EXERCISE AIM: Please repeat the lines below exactly. Begin with the line containing "# Mutating an" and go on through the line containing "This is the".

Segment Start: INFORMATION SUPPLIED

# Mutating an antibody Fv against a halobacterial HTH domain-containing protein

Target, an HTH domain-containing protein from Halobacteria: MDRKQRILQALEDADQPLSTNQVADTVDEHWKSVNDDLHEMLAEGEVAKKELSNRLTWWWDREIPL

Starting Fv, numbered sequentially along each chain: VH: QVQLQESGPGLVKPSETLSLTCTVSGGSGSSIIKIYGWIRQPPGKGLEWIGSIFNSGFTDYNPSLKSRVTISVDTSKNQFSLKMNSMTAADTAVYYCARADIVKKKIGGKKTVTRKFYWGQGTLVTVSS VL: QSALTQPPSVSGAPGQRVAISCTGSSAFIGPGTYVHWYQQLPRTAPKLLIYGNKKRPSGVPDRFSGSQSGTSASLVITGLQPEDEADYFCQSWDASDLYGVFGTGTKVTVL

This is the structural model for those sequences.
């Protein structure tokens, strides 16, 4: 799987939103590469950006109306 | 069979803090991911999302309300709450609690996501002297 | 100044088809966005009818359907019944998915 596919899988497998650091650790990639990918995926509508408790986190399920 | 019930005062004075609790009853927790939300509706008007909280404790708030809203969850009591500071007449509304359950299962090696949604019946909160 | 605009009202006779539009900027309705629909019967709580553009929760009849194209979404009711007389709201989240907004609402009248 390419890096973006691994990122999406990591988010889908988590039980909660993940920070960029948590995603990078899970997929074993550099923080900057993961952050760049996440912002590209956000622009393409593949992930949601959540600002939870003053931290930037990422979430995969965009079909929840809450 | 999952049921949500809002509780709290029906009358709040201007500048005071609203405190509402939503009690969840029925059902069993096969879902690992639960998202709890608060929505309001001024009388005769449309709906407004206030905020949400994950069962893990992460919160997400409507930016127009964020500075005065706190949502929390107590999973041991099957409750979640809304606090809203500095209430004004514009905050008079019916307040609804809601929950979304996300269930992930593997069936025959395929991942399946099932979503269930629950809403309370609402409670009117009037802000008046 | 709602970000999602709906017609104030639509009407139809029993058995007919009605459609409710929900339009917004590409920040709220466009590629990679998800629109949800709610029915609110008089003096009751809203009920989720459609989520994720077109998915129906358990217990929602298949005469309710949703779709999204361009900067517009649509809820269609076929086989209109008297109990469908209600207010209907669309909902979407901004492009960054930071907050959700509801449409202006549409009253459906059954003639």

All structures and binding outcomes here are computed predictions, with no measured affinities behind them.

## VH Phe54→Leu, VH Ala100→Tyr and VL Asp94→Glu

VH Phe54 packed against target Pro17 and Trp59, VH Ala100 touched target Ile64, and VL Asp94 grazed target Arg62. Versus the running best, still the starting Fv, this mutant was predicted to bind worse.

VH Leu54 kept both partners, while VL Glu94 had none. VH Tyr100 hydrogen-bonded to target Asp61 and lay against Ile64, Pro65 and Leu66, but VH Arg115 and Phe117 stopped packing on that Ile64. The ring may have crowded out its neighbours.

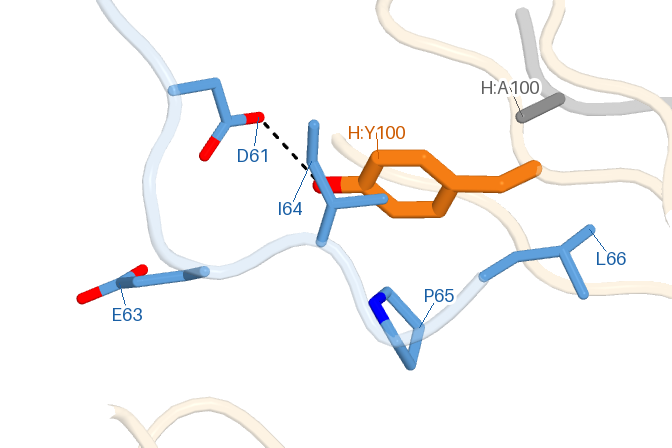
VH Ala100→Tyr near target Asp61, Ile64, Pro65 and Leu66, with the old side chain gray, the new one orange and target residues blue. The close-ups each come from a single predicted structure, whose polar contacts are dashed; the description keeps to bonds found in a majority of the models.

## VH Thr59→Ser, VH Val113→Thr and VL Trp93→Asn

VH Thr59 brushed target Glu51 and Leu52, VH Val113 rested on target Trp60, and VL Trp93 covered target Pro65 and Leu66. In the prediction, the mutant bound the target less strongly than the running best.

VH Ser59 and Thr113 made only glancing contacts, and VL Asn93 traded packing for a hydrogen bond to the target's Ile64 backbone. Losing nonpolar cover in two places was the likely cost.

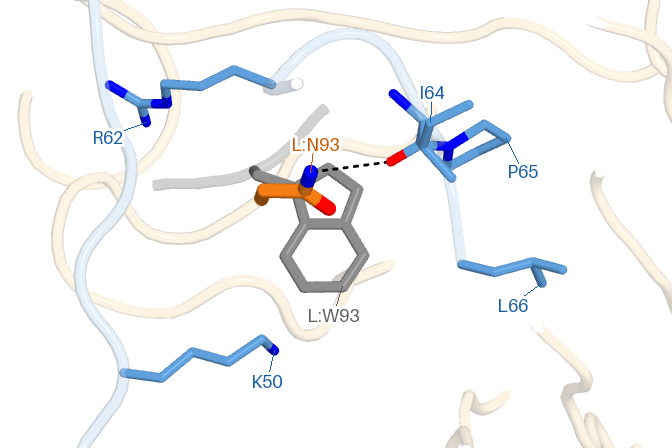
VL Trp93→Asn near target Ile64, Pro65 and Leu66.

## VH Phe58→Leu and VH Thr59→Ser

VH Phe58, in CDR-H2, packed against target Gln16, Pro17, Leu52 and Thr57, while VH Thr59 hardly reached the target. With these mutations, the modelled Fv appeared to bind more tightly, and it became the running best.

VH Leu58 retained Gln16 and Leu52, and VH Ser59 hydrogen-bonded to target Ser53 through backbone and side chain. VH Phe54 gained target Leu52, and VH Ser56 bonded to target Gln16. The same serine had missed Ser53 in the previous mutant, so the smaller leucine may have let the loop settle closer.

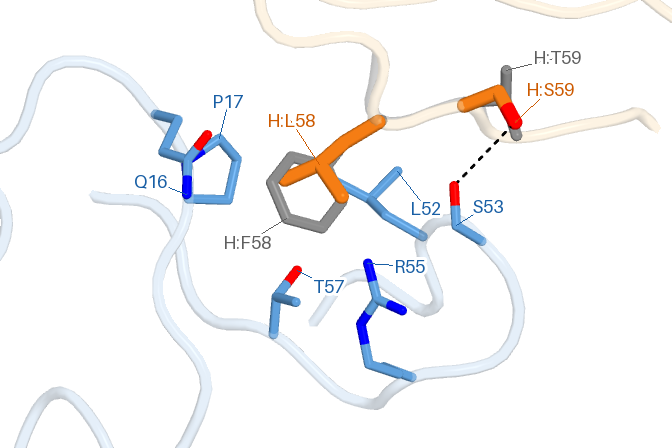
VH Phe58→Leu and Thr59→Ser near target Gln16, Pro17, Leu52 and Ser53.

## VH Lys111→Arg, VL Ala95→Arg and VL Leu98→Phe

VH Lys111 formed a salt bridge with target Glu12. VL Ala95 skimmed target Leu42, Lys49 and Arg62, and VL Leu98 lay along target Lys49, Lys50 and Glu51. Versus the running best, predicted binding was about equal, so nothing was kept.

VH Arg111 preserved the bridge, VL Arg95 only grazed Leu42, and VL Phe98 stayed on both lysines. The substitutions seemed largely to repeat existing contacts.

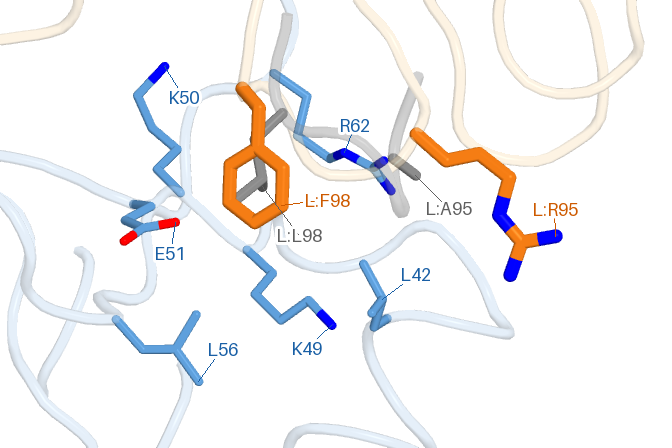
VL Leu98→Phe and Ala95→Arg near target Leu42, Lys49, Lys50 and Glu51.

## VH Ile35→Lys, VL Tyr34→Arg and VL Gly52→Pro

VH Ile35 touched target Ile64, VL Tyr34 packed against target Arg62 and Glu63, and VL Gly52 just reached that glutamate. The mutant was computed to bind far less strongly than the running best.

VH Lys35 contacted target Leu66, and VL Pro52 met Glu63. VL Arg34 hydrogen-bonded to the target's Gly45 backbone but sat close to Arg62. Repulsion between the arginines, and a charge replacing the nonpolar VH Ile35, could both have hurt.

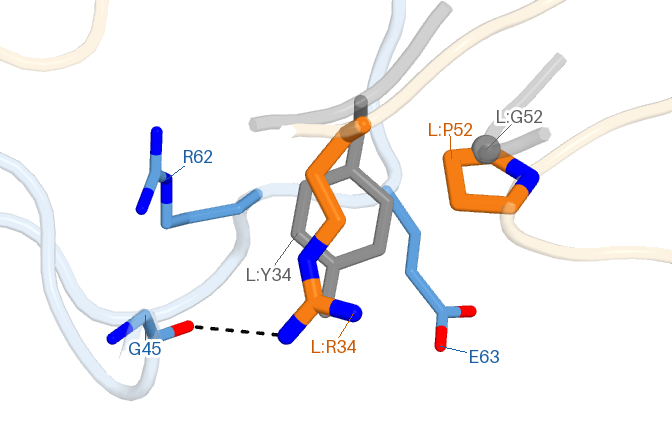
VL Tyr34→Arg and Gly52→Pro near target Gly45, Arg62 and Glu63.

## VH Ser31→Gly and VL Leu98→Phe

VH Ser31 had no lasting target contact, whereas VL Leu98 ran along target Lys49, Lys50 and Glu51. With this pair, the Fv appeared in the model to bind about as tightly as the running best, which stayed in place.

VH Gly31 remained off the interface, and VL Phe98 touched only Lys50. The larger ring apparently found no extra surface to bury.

Segment End: INFORMATION SUPPLIED
Segment Start: INFORMATION SUPPLIED

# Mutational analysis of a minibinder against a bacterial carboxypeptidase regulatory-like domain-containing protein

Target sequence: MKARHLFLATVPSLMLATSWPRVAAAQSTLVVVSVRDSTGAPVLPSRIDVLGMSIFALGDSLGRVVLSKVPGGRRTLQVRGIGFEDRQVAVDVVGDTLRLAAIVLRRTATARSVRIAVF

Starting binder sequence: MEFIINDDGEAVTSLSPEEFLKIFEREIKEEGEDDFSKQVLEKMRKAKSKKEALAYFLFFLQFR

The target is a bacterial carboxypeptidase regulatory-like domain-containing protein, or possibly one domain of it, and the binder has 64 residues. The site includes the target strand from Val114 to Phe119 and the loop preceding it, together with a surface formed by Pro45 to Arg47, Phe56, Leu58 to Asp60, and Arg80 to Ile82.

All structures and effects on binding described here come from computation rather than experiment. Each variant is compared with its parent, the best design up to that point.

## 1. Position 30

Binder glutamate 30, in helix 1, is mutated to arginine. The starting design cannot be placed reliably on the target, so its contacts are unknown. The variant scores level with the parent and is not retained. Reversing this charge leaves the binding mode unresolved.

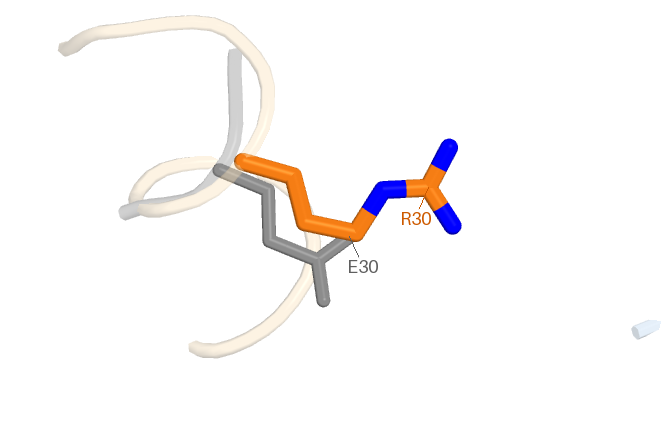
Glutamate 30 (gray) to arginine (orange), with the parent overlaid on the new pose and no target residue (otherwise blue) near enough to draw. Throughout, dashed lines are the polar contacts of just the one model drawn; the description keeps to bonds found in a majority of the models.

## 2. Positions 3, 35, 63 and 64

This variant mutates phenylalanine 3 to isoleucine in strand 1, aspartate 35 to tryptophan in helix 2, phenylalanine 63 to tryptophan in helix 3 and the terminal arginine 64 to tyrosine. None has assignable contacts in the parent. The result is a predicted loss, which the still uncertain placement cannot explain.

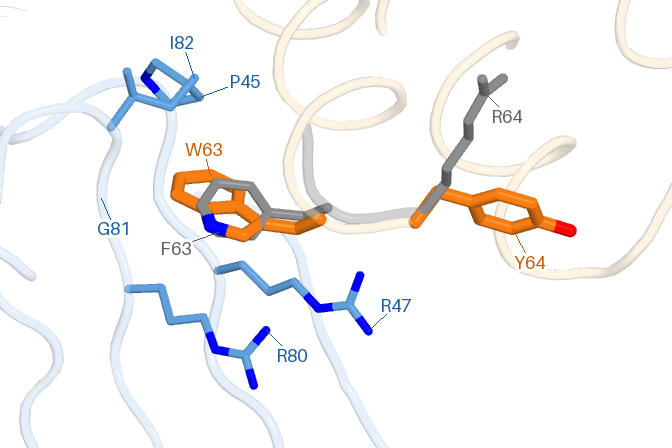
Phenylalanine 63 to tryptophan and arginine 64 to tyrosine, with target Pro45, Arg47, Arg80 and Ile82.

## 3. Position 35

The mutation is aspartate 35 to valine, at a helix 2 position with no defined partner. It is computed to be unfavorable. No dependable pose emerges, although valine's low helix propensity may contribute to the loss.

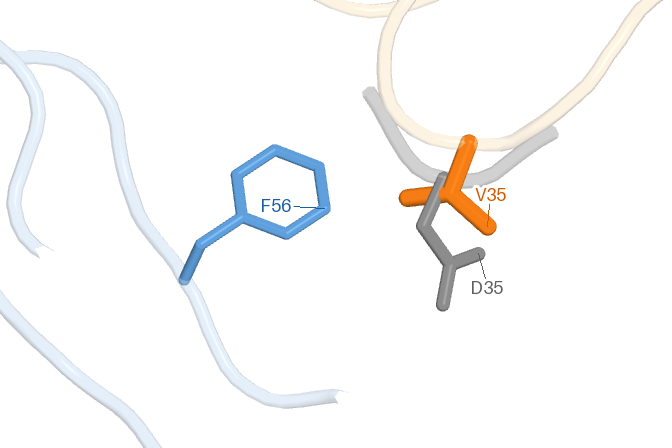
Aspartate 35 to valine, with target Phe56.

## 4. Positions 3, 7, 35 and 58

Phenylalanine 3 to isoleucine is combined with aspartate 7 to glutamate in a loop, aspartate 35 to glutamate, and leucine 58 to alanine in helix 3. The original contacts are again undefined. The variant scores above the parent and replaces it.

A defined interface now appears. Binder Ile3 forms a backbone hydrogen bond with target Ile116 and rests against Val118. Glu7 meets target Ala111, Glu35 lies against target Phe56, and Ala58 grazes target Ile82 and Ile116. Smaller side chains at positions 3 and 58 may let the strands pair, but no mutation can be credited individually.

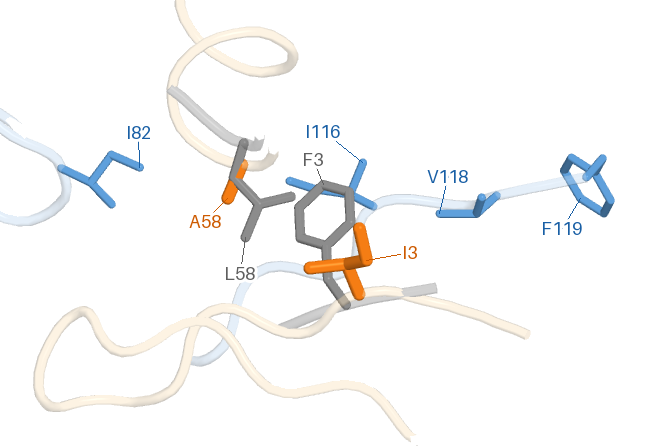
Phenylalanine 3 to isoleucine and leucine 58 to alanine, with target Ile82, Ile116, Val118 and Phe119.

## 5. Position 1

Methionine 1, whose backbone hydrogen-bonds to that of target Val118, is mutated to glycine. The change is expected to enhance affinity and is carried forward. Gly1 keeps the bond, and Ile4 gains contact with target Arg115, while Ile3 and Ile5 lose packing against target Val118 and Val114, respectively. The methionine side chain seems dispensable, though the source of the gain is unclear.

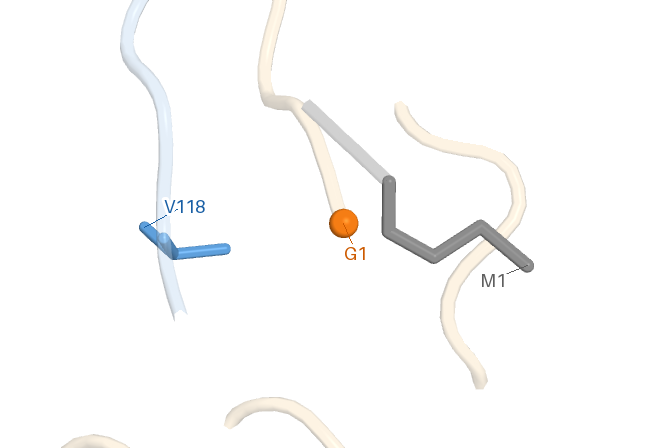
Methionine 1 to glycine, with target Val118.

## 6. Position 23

Segment End: INFORMATION SUPPLIED

SOLUTION TO THIS TASK:
# Mutating an antibody Fv against a halobacterial HTH domain-containing protein

Target, an HTH domain-containing protein from Halobacteria: MDRKQRILQALEDADQPLSTNQVADTVDEHWKSVNDDLHEMLAEGEVAKKELSNRLTWWWDREIPL

Starting Fv, numbered sequentially along each chain: VH: QVQLQESGPGLVKPSETLSLTCTVSGGSGSSIIKIYGWIRQPPGKGLEWIGSIFNSGFTDYNPSLKSRVTISVDTSKNQFSLKMNSMTAADTAVYYCARADIVKKKIGGKKTVTRKFYWGQGTLVTVSS VL: QSALTQPPSVSGAPGQRVAISCTGSSAFIGPGTYVHWYQQLPRTAPKLLIYGNKKRPSGVPDRFSGSQSGTSASLVITGLQPEDEADYFCQSWDASDLYGVFGTGTKVTVL

This is the structural model for those sequences.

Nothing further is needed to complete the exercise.